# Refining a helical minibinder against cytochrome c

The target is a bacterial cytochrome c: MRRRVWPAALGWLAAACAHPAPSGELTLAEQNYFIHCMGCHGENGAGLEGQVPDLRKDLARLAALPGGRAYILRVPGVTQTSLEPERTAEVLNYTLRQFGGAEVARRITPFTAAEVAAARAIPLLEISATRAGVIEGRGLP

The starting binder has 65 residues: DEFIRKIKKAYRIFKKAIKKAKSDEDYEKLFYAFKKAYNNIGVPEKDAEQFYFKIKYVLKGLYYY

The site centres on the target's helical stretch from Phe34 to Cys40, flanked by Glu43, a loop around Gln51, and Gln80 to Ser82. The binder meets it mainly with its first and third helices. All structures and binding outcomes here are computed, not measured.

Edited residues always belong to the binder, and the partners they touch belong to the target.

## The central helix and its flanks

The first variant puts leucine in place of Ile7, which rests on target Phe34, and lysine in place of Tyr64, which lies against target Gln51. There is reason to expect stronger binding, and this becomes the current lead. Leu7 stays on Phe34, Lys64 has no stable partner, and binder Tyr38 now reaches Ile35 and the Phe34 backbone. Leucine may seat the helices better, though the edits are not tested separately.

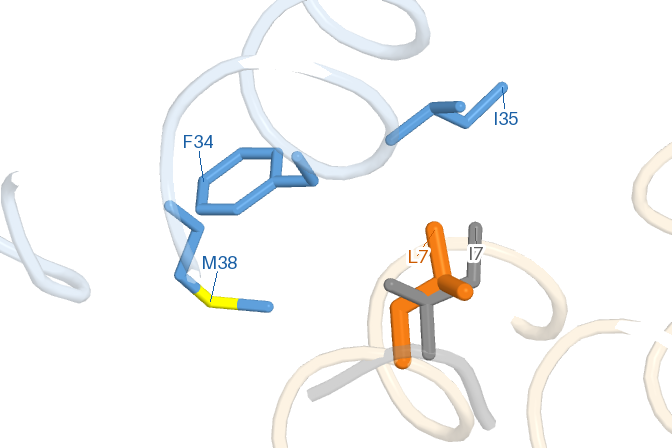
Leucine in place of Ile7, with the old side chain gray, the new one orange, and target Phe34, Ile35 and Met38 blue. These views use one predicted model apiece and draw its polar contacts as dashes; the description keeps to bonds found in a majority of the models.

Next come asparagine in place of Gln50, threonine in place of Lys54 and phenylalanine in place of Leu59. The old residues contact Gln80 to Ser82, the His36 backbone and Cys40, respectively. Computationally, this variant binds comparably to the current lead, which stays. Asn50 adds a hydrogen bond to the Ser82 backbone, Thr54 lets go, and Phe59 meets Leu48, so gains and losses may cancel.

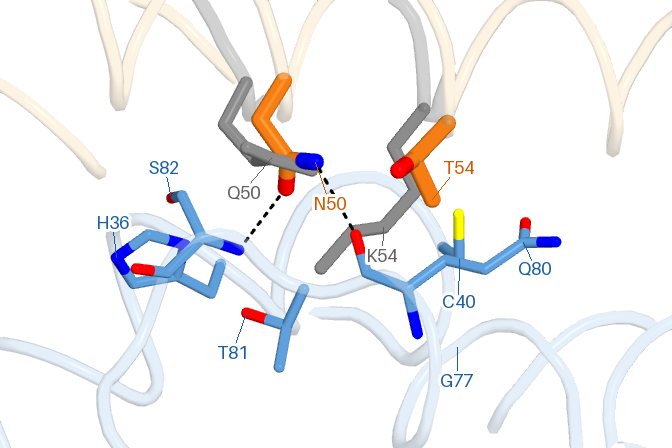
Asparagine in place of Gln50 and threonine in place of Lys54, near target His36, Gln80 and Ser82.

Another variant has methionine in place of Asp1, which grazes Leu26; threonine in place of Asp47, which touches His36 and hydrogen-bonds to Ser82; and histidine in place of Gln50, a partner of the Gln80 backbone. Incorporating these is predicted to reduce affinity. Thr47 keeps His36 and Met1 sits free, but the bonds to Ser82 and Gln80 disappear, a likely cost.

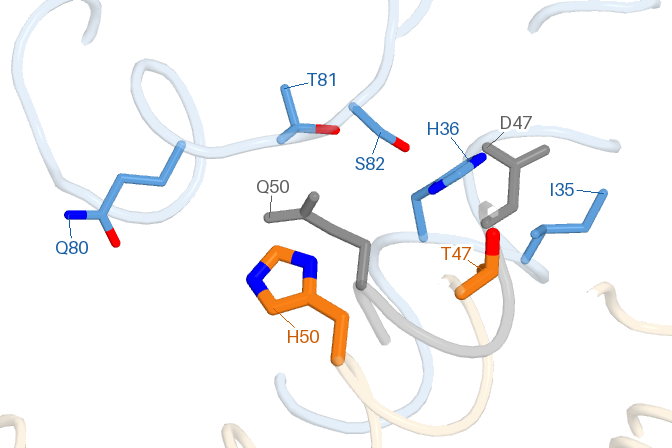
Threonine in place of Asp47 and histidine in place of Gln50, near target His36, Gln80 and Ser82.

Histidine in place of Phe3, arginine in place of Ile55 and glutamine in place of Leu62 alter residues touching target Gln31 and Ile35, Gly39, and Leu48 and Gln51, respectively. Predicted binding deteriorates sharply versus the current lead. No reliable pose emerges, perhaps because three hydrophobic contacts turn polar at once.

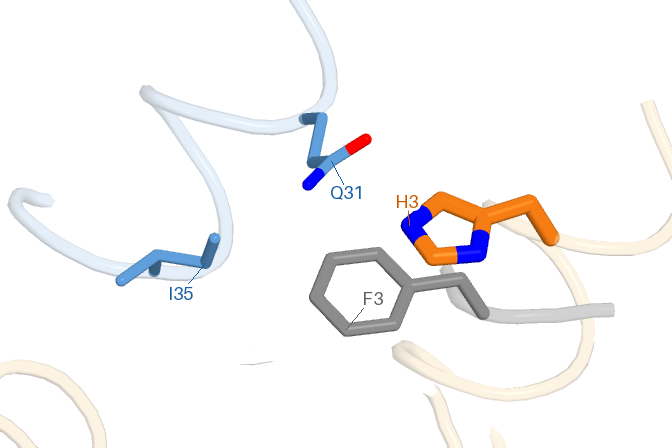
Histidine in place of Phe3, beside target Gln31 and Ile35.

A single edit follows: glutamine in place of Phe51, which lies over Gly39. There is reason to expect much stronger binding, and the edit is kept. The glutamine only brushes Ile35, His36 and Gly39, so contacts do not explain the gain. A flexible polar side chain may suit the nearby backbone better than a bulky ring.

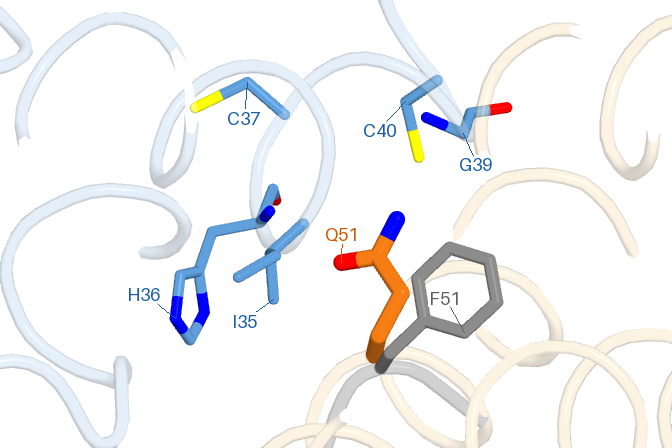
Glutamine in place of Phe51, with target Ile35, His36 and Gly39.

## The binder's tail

**Task to complete**
Each line between the start of the listing above and the line containing "The starting binder", with both ends counted, is to be set down unchanged.

**Response area**
# Refining a helical minibinder against cytochrome c

The target is a bacterial cytochrome c: MRRRVWPAALGWLAAACAHPAPSGELTLAEQNYFIHCMGCHGENGAGLEGQVPDLRKDLARLAALPGGRAYILRVPGVTQTSLEPERTAEVLNYTLRQFGGAEVARRITPFTAAEVAAARAIPLLEISATRAGVIEGRGLP

The starting binder has 65 residues: DEFIRKIKKAYRIFKKAIKKAKSDEDYEKLFYAFKKAYNNIGVPEKDAEQFYFKIKYVLKGLYYY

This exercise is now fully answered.